Finance Committee Chairman Michael J. LeBire told board members Thursday night that they had met again prior to the regular school board session. Included in the talks were building administrators and a couple of union representatives.

Mr. LeBire had told board members in October that they would reach out to those groups, as well as the community, as they continue to explore their options to reduce the projected deficit in the 2013-14 spending plan.

“We had ideas for cuts and increased revenue. They were very generic conversations tonight,” Mr. LeBire said Thursday.

He said they are currently projecting a $5.4 million shortfall in next year’s budget.

“We’re hoping to potentially cut the deficit in half,” Mr. LeBire said. “We’re gathering information from all the stakeholder groups.”

He said they had also discussed refunding on bonds, a resolution that board members approved Thursday night.

Refunding bonds are new bonds issued to redeem - or retire - previously issued bonds, on their maturity or by a call. Refunding bonds may be sold for cash or exchanged for the older bonds.

In Massena Central’s case, Business Manager Nicholas Brouillette said that, by taking that action on a 2003 bond, they could save $382,000.

All cost-saving measures will be examined as district officials to continue to craft their 2013-14 budget, Mr. LeBire had said in October. He had told board members that if state aid remained at a projected 2 percent annual increase and if the district maintained its current programs, local property taxes would need to increase 101 percent over the next five years to bridge the budget gaps.

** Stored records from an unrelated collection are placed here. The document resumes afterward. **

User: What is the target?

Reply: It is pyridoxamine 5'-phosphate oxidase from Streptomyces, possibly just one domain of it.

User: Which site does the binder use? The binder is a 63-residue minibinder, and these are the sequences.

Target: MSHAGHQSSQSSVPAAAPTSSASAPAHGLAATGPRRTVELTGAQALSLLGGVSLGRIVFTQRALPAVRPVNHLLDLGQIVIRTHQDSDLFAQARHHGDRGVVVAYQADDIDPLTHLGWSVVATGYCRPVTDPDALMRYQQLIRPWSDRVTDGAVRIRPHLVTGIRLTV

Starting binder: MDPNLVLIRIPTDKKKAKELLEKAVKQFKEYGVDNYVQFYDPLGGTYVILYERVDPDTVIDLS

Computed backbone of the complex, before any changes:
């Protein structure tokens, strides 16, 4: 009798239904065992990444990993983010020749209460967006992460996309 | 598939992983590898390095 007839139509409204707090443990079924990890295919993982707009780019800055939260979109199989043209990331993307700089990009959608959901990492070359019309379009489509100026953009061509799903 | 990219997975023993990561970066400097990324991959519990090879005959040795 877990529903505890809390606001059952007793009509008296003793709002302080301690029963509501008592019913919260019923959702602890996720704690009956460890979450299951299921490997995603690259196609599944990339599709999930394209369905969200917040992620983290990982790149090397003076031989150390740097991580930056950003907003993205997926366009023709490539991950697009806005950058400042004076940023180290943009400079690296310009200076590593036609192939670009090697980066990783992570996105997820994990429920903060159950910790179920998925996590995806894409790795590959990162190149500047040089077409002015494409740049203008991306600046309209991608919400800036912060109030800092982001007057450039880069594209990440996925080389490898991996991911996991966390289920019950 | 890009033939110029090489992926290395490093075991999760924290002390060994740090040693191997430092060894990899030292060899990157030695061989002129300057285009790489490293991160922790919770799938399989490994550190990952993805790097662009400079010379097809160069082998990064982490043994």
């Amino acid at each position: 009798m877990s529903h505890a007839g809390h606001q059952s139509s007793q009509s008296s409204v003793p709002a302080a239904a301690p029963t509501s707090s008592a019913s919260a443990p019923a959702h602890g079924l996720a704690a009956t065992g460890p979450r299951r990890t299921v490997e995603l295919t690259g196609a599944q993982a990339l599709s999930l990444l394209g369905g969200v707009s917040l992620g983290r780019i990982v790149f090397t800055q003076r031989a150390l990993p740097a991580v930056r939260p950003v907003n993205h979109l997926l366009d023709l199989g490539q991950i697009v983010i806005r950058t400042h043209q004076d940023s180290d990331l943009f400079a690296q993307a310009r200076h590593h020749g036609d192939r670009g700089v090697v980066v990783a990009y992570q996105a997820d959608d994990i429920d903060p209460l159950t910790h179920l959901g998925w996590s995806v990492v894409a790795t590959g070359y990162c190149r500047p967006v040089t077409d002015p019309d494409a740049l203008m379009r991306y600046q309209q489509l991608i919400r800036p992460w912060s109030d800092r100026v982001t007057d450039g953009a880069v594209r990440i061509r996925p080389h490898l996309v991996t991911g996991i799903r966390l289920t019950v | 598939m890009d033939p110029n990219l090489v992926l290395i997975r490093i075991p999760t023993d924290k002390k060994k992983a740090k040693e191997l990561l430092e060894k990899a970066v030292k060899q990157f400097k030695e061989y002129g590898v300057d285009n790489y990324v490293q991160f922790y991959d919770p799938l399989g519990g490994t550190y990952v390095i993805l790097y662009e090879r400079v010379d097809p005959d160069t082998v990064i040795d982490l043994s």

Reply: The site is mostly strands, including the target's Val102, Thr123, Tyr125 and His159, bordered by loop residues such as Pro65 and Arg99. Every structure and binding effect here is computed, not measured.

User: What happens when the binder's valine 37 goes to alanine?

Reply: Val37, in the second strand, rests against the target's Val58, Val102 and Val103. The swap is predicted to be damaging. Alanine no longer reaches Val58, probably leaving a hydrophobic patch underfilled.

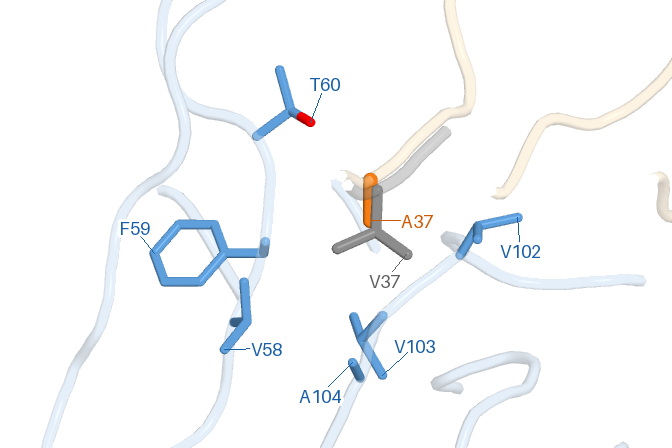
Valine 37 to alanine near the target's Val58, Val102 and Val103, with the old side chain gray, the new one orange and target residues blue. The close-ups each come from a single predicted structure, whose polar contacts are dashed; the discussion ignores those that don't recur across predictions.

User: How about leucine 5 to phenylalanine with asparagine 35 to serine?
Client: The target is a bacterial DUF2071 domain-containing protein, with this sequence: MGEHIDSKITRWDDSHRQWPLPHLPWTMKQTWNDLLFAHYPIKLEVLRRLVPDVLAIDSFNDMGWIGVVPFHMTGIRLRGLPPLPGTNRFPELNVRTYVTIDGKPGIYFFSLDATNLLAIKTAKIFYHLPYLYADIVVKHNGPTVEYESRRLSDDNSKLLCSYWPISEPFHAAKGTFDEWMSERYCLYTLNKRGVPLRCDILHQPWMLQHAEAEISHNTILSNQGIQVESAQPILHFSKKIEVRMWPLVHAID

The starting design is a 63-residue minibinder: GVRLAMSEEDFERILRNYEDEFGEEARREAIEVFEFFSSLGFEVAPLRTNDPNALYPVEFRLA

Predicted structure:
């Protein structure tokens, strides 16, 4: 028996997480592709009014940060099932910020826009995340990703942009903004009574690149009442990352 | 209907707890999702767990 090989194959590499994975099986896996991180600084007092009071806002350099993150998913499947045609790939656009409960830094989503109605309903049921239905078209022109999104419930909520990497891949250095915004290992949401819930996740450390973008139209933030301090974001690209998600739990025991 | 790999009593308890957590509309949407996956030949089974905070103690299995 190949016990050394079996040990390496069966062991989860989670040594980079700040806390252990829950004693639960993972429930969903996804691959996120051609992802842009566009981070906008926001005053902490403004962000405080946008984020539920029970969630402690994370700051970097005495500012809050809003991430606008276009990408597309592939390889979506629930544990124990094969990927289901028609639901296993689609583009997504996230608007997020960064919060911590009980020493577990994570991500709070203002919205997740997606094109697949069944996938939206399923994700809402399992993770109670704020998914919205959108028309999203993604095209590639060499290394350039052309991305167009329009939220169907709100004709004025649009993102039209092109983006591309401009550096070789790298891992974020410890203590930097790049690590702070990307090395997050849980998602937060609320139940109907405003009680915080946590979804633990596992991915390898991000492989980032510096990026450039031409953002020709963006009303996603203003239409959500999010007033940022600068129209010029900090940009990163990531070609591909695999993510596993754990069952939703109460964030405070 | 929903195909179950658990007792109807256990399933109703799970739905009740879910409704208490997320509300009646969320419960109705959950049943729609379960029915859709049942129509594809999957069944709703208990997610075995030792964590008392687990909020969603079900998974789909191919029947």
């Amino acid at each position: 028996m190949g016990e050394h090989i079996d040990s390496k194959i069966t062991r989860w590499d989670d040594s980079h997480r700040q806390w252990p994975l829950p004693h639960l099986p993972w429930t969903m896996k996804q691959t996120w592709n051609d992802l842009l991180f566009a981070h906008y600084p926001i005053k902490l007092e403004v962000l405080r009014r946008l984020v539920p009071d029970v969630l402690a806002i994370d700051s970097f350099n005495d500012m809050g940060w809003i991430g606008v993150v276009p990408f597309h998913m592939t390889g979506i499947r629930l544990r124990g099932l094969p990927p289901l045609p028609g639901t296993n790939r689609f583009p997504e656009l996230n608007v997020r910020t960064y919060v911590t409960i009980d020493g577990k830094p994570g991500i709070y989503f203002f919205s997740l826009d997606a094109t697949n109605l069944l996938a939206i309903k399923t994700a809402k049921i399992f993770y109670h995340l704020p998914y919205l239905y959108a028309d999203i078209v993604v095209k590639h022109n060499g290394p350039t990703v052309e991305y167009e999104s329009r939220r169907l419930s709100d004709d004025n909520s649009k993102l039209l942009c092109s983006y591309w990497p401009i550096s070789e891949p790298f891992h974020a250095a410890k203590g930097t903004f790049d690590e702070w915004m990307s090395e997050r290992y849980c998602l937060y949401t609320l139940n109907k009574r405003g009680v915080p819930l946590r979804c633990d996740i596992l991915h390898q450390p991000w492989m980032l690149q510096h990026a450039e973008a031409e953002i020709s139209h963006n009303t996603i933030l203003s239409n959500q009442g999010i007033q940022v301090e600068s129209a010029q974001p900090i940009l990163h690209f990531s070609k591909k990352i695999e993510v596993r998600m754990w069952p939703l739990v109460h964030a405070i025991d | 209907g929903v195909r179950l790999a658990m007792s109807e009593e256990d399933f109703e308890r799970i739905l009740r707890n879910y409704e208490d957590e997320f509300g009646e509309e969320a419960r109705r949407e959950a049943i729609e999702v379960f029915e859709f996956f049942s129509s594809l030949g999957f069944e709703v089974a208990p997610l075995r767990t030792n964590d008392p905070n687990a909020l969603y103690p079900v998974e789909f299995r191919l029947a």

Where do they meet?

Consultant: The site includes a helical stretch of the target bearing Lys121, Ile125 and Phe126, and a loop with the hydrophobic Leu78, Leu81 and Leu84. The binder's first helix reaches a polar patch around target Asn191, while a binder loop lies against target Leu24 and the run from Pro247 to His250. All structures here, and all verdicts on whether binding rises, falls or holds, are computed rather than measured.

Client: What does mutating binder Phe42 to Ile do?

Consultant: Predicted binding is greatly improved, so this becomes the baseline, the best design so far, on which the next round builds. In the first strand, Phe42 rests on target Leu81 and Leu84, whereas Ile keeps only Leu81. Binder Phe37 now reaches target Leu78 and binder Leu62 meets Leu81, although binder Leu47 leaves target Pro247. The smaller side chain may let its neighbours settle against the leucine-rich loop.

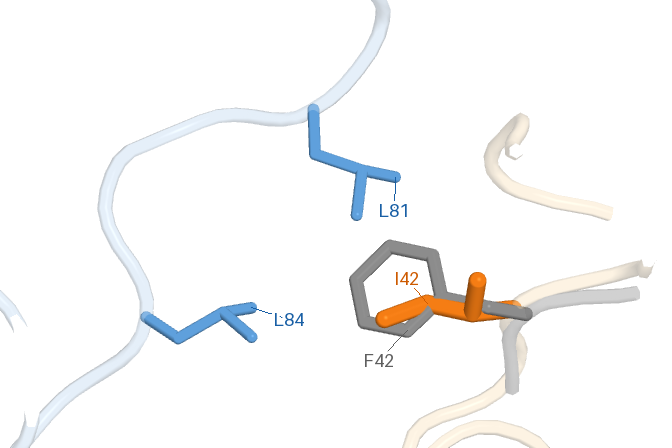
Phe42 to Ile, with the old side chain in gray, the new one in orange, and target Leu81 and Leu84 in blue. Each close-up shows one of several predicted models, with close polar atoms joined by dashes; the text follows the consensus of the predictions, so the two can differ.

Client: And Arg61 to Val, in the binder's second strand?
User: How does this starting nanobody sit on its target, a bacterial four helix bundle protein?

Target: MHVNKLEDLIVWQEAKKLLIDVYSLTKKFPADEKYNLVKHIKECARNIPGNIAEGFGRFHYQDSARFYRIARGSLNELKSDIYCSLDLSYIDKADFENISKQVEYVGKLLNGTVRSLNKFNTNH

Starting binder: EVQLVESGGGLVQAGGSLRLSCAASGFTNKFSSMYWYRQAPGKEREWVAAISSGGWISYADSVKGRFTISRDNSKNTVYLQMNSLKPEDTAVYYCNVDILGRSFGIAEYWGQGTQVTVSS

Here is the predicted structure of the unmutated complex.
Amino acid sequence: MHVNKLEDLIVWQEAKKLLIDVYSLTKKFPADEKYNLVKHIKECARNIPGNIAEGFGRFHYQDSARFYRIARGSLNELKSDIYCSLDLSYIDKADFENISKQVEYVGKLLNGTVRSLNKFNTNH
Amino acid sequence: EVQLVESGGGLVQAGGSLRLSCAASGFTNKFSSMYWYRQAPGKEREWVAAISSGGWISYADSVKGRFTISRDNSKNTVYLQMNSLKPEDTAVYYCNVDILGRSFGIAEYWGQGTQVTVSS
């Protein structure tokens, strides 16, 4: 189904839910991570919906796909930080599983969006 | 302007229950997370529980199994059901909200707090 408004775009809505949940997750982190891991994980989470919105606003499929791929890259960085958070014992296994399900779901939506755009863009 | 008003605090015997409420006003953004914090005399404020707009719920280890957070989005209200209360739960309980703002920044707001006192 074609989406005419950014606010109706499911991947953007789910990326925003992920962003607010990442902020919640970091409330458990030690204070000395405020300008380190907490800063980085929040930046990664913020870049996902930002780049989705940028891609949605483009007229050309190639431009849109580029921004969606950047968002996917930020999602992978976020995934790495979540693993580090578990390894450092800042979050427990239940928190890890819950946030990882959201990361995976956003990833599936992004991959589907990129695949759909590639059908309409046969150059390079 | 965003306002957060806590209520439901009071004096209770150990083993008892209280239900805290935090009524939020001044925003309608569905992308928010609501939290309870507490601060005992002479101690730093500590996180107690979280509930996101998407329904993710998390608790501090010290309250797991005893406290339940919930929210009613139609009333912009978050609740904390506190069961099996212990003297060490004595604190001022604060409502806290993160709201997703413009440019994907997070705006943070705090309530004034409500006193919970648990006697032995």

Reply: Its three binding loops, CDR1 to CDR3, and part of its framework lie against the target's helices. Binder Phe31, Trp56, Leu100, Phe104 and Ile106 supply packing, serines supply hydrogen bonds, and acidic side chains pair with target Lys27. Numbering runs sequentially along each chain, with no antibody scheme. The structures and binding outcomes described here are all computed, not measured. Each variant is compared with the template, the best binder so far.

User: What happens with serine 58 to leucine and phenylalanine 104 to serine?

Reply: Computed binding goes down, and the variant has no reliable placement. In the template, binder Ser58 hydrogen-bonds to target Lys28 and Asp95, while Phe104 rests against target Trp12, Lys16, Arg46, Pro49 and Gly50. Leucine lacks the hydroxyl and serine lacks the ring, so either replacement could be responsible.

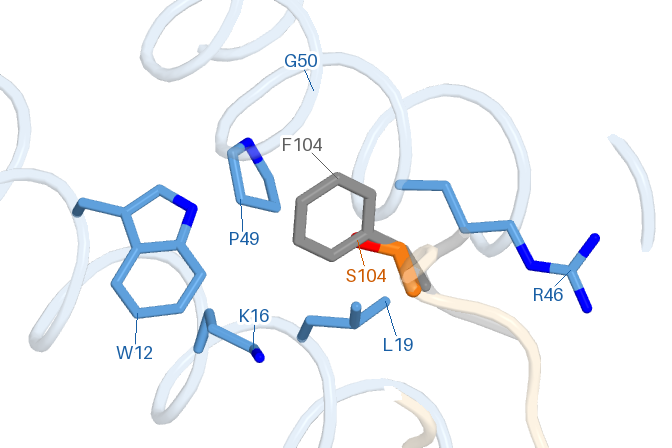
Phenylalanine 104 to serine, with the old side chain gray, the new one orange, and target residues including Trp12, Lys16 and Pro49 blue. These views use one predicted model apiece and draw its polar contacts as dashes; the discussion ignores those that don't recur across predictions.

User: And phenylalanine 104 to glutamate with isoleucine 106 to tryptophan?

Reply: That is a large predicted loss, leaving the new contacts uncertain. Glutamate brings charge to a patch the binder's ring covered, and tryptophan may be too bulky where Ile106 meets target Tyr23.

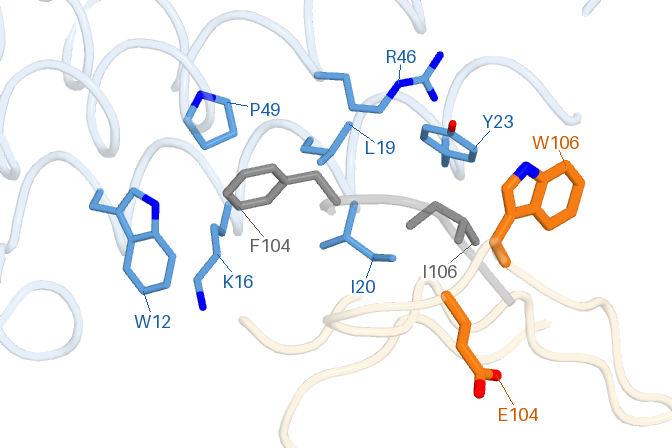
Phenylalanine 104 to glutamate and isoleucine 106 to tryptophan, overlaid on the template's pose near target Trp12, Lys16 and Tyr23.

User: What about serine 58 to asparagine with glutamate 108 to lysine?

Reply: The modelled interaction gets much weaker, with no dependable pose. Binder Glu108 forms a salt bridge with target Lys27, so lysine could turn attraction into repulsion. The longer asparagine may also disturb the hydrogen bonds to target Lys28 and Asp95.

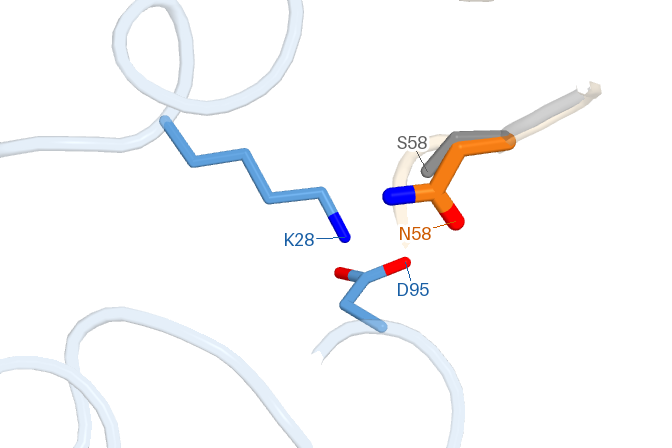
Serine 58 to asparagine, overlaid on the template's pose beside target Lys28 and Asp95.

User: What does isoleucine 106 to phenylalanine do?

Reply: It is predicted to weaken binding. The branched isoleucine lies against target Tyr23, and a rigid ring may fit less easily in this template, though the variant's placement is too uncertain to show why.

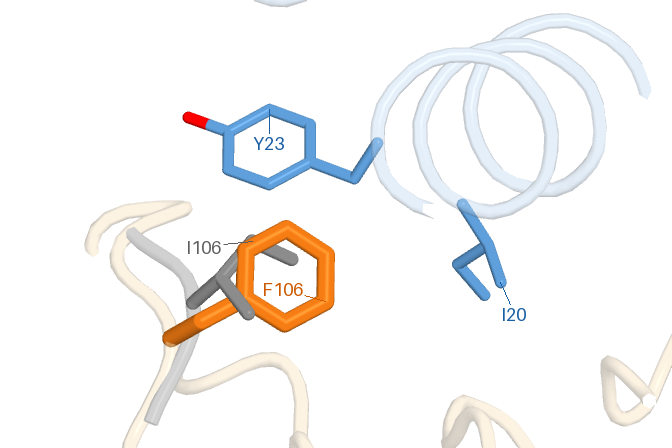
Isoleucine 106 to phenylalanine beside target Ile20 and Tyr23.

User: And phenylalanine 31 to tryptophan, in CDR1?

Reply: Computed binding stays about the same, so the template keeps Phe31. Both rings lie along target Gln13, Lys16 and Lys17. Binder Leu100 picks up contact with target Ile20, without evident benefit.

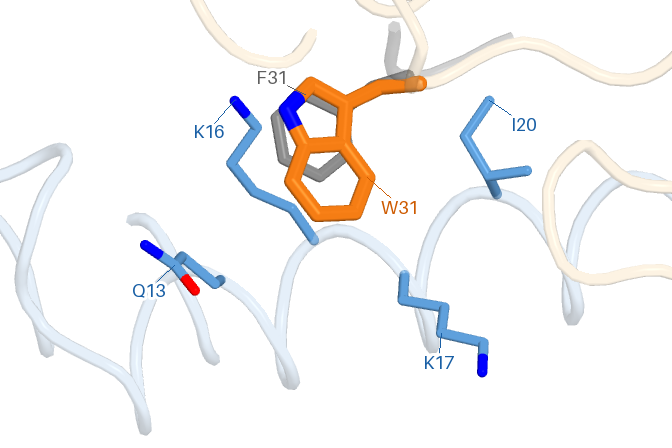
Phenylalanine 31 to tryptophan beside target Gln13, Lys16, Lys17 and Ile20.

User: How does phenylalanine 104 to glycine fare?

The only way to get around that, he had said, was to cut academic and extracurricular programs or seek a super majority to approve a tax increase above the district’s tax levy limit - neither option being acceptable, according to the Finance Committee chairman.

Mr. LeBire said that their October projections showed, if current levels were maintained, the district’s reserve fund would run out before the 2015-16 school year and taxes could rise dramatically for district residents.

If district officials kept everything “static,” they would use $5.4 million of their reserve funds in 2013-14 with 2 percent tax increase and $5.6 million in 2014-15 with a 12 percent tax increase. That would exhaust the reserve fund, requiring a 48 percent tax increase in 2015-16.

That would be followed by 9 percent tax increases in 2016-17 and 2017-18.

Mr. LeBire had emphasized in October that their figures were just a planning document.

“No one is saying the sky is falling, but we do see tough times ahead,” he said. “This conversation tonight forces us to look into the future and start charting a course that best protects our students, our employees and our community.”